Retype exactly the lines from the one that contains "## Round 2: Position 53" through the end of the listing, both included, but not the pictures.

─── Extracted entries

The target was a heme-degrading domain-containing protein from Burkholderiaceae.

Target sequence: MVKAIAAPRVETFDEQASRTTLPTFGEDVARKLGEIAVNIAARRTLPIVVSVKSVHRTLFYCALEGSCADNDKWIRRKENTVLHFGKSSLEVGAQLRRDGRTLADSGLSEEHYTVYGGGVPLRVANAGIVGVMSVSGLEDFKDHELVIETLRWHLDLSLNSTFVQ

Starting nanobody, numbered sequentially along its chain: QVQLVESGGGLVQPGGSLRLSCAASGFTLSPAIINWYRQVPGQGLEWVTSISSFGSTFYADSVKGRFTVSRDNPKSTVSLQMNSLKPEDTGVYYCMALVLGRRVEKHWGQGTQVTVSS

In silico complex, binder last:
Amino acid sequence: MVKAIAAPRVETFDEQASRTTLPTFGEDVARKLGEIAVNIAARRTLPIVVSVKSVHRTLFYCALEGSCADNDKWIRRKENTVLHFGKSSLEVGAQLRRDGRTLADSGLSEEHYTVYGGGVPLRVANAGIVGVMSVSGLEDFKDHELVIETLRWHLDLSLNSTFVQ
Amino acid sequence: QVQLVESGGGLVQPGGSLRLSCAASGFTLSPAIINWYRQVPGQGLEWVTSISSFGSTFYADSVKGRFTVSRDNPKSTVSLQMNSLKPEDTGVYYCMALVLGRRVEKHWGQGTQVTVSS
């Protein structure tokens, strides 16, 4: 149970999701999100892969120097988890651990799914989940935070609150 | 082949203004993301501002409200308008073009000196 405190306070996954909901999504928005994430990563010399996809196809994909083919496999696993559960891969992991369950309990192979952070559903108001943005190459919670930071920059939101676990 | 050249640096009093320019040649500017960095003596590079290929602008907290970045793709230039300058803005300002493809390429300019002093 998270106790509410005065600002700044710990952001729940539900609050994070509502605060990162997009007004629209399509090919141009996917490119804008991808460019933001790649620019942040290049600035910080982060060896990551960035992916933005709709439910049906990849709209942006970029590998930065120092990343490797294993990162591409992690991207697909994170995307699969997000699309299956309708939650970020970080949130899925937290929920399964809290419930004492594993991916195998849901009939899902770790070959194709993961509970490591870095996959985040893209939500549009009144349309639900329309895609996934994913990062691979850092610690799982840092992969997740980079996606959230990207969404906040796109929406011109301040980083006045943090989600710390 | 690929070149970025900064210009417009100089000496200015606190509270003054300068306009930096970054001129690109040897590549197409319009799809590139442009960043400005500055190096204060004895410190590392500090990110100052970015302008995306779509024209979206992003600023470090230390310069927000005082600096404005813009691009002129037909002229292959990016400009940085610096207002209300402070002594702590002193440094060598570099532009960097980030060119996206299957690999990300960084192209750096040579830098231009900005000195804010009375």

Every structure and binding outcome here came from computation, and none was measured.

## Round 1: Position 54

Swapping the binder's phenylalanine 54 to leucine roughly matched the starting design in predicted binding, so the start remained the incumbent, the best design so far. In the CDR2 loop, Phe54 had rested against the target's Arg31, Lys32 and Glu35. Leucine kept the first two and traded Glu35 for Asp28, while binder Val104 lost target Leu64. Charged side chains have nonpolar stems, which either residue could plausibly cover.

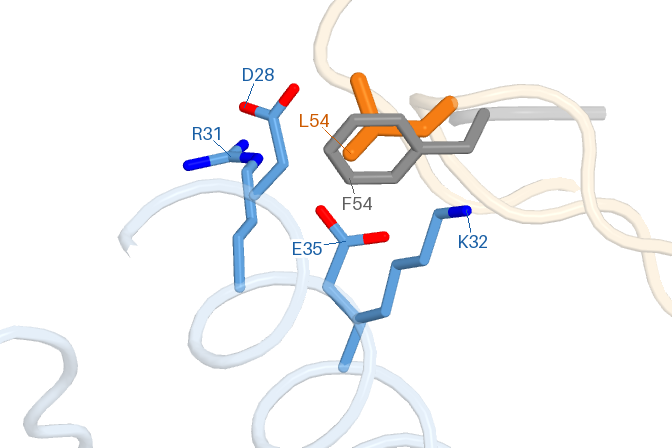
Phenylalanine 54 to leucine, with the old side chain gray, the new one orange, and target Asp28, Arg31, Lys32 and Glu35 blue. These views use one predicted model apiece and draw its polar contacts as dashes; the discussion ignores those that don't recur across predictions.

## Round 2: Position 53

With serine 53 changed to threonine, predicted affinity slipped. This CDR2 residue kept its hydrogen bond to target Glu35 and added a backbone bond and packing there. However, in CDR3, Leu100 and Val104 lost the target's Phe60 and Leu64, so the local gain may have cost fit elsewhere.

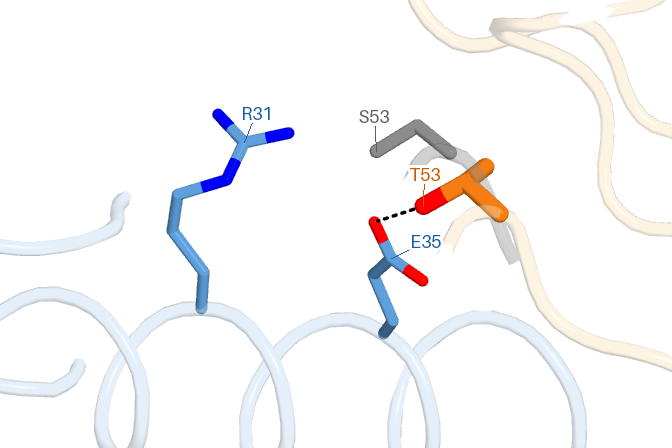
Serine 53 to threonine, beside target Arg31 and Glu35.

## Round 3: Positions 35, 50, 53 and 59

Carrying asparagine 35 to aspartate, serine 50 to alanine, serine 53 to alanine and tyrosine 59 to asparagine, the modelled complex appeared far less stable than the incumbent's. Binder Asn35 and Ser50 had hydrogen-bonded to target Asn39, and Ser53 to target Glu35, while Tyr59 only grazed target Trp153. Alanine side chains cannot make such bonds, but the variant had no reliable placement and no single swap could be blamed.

──────

Response to this exercise.
## Round 2: Position 53

With serine 53 changed to threonine, predicted affinity slipped. This CDR2 residue kept its hydrogen bond to target Glu35 and added a backbone bond and packing there. However, in CDR3, Leu100 and Val104 lost the target's Phe60 and Leu64, so the local gain may have cost fit elsewhere.

Serine 53 to threonine, beside target Arg31 and Glu35.

## Round 3: Positions 35, 50, 53 and 59

Carrying asparagine 35 to aspartate, serine 50 to alanine, serine 53 to alanine and tyrosine 59 to asparagine, the modelled complex appeared far less stable than the incumbent's. Binder Asn35 and Ser50 had hydrogen-bonded to target Asn39, and Ser53 to target Glu35, while Tyr59 only grazed target Trp153. Alanine side chains cannot make such bonds, but the variant had no reliable placement and no single swap could be blamed.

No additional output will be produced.